Saturday, August 4, 2007

"Rule-making" under the Administrative Procedure Act

[Source: Warren, Kenneth E., Administrative Law in the Political System, 3rd ed., 1997]

According to the Administrative Procedure Act, "rule-making" means an "agency process for formulating, amending, or repealing a rule," and the act defines a "rule" to mean "the whole or a part of an agency statement of general or particular applicability and future effect designed to implement, interpret, or prescribe law or policy or describing the organization, procedure, or practice requirements of an agency" (Sec. 551). When an administrative agency engages in rule-making, it is legislating policy.

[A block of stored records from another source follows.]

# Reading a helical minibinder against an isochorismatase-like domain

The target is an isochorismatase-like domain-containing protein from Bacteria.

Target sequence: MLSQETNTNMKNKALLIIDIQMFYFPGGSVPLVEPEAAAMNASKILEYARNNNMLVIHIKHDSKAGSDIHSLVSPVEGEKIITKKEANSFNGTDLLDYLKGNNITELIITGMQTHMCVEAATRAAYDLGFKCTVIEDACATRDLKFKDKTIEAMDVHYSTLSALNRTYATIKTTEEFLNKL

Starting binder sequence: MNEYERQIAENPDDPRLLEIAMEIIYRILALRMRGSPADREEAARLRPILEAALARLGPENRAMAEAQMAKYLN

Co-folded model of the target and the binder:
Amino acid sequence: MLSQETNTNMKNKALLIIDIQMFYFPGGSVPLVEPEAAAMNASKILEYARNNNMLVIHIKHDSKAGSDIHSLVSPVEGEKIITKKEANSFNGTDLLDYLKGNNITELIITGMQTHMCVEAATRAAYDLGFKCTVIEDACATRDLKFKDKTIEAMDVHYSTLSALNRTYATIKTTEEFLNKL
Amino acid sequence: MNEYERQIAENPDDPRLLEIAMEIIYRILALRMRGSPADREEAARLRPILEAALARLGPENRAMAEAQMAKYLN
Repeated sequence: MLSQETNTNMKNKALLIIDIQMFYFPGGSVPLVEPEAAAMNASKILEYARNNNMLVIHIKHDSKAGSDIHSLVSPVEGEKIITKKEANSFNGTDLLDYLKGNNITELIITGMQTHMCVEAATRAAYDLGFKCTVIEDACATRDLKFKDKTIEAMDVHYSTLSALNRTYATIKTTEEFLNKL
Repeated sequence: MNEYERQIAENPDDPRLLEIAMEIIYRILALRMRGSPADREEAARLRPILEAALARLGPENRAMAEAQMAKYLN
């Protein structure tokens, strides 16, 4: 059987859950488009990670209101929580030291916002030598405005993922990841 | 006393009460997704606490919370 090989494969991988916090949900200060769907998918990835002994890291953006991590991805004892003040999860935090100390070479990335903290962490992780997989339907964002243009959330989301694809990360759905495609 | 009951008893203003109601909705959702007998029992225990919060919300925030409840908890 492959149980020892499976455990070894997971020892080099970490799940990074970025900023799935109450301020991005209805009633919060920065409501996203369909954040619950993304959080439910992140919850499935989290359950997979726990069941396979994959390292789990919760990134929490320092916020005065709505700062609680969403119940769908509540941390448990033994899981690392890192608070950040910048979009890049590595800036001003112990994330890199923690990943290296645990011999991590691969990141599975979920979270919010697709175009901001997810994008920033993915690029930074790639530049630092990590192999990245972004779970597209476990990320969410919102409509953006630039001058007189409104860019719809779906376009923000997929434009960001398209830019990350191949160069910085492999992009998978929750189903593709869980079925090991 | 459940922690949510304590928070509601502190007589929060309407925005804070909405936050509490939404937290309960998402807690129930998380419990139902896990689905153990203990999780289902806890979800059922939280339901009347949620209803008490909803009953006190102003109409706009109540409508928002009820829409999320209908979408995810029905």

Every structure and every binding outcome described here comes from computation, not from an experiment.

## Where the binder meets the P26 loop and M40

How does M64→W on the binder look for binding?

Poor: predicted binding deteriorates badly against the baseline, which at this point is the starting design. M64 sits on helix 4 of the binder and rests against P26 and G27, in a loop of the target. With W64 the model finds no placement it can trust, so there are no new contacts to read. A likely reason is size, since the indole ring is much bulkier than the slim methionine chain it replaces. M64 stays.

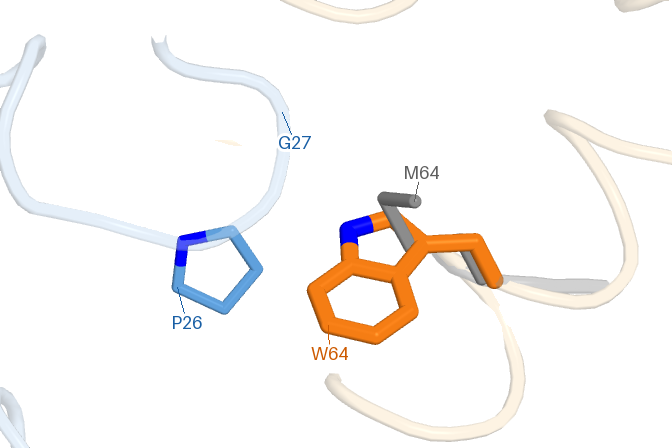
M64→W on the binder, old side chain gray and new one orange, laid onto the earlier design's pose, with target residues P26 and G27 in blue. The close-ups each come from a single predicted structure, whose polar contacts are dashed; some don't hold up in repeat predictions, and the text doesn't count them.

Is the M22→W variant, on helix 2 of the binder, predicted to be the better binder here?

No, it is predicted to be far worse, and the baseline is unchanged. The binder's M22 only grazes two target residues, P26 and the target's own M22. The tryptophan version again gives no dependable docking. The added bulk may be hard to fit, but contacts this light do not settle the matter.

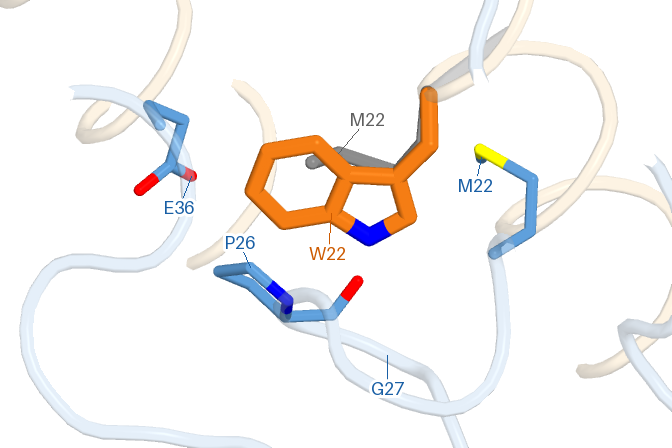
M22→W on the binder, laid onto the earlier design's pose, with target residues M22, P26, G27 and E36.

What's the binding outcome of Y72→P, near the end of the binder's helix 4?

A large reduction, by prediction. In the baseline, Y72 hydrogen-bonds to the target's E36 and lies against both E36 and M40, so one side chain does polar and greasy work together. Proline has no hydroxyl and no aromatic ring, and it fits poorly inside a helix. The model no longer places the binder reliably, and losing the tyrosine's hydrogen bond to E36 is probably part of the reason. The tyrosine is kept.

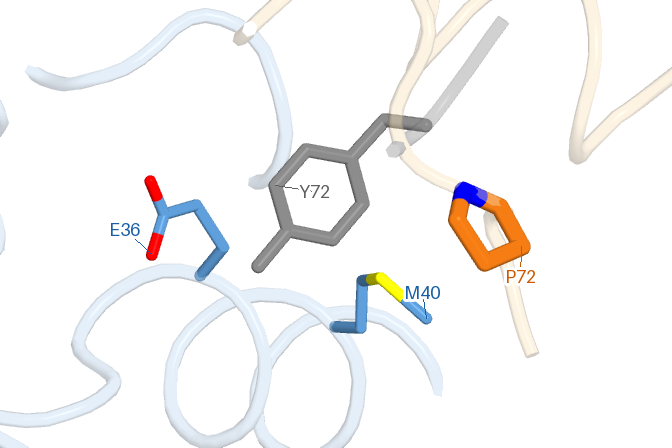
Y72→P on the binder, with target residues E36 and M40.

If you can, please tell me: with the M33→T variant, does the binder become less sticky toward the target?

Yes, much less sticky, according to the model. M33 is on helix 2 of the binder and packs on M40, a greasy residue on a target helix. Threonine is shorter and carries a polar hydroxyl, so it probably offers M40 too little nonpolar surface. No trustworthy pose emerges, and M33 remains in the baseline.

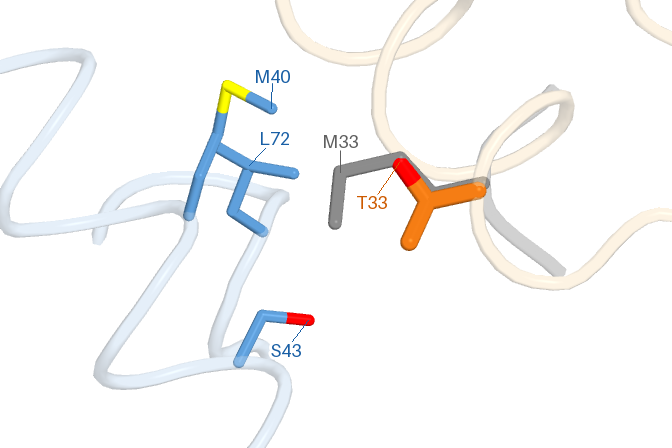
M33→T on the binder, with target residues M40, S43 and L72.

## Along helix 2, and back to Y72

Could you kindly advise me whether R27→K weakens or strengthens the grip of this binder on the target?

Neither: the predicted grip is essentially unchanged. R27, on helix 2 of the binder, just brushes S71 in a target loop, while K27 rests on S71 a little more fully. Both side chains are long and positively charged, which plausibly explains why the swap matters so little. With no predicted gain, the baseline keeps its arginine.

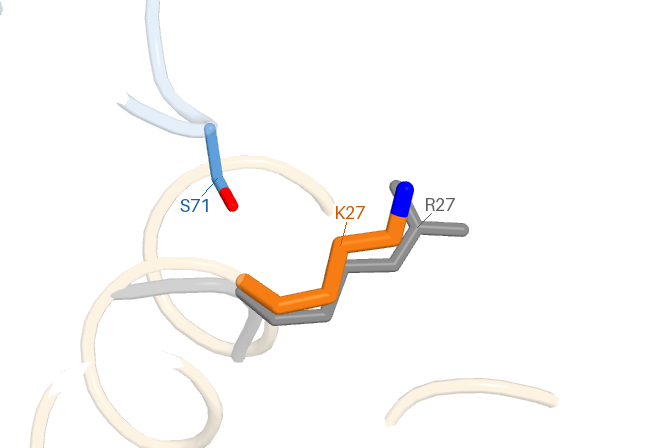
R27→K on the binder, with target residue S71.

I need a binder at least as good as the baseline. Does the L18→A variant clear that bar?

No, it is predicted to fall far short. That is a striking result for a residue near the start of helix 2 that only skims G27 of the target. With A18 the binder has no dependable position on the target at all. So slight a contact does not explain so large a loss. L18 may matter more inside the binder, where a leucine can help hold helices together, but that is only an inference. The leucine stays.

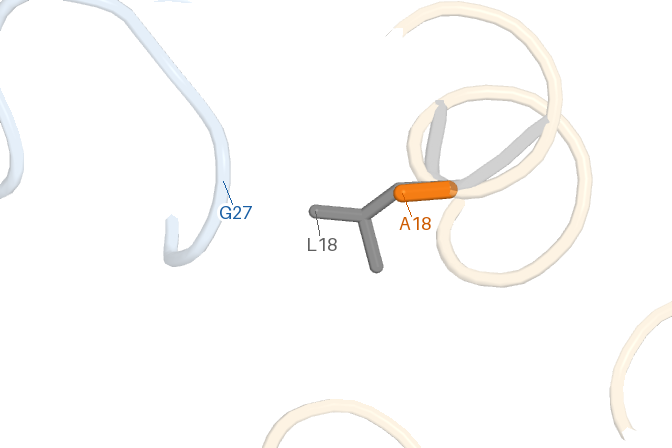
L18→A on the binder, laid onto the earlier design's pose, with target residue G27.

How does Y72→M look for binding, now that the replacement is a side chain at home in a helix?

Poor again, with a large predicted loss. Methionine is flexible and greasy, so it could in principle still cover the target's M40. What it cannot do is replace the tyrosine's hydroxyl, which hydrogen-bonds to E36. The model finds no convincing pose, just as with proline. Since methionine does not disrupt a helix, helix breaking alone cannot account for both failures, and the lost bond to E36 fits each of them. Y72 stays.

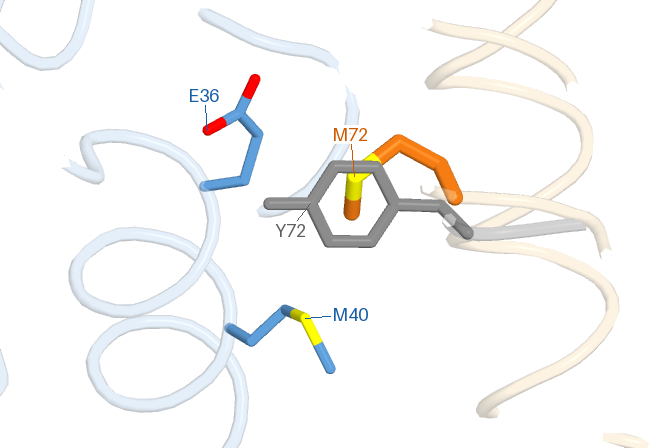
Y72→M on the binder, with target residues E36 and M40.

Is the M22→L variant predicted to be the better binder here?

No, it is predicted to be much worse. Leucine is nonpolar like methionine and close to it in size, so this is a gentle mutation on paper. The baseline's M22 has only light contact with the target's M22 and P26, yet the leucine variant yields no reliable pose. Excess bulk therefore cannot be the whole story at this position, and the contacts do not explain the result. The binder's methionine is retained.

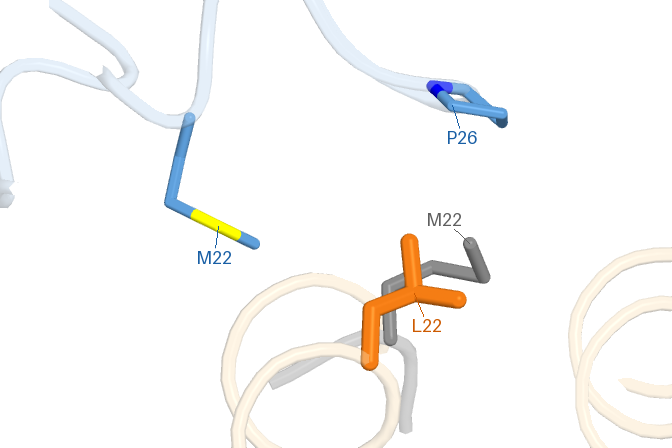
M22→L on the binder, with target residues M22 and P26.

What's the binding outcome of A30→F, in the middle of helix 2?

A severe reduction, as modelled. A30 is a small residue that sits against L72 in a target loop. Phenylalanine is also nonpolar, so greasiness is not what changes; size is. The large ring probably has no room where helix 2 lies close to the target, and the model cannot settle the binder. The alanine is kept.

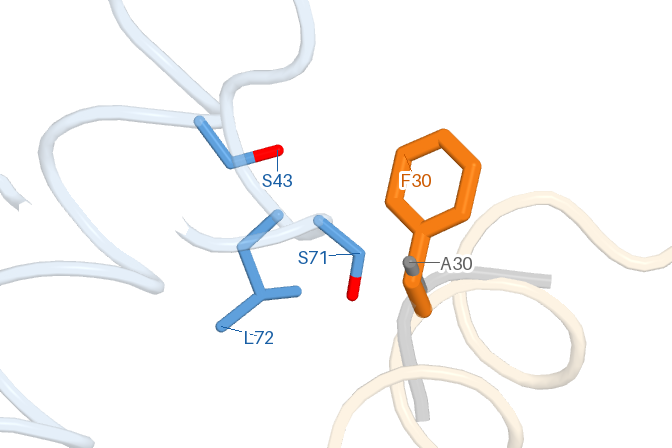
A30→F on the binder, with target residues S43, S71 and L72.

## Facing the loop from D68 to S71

Section 553 of the APA in essence requires administrative agencies to follow fair and reasonable procedures when they make rules. Although liberal exceptions exist for particular agencies and under certain conditions, the APA requires administrators to follow several important procedural steps when making rules.

  1. Administrators are required to give public notice of proposed rule-making by publishing the proposal in the Federal Register (an official daily government publication). To be proper, the notice should include: (1) the "time, place, and nature" of the proposed rule-making proceedings; (2) the legal basis on which the rules are proposed; and (3) a general description of the proposed rule along with an explanation of the issues involved.
  2. Agencies are compelled to provide opportunities for "interested persons" to take an active part in the rulemaking process by allowing them to submit "written data, views, or arguments with or without opportunity for oral presentation."
  3. The act specifies that a "substantive rule" should not be allowed to take effect until at least thirty days after its public notice.
  4. Administrators are legally obligated to grant concerned parties "the right to petition for the issuance, amendment, or repeal of a rule."

Only three kinds of rule-making are acknowledged by the Administrative Procedure Act: informal (notice and comment rule-making), formal (trial-like hearing rule-making) and Negotiated Rule-Making, codified into sections 561-583 of the APA in 1990 (Negotiated Rule-Making is an experimental approach with limited application). Informal notice and comment rule-making, which simply provides notice and an opportunity for interested parties to make comments on the proposed rule, is by far the more common procedure. However, the APA provides for formal rule-making to be employed "when rules are required by statute to be made on the record after opportunity for an agency hearing" (Sec. 554). The most-known statute requiring formal rule-making procedures is the Food, Drug, and Cosmetic Act of 1938, 21 U.S.C. Section 371(e)(3).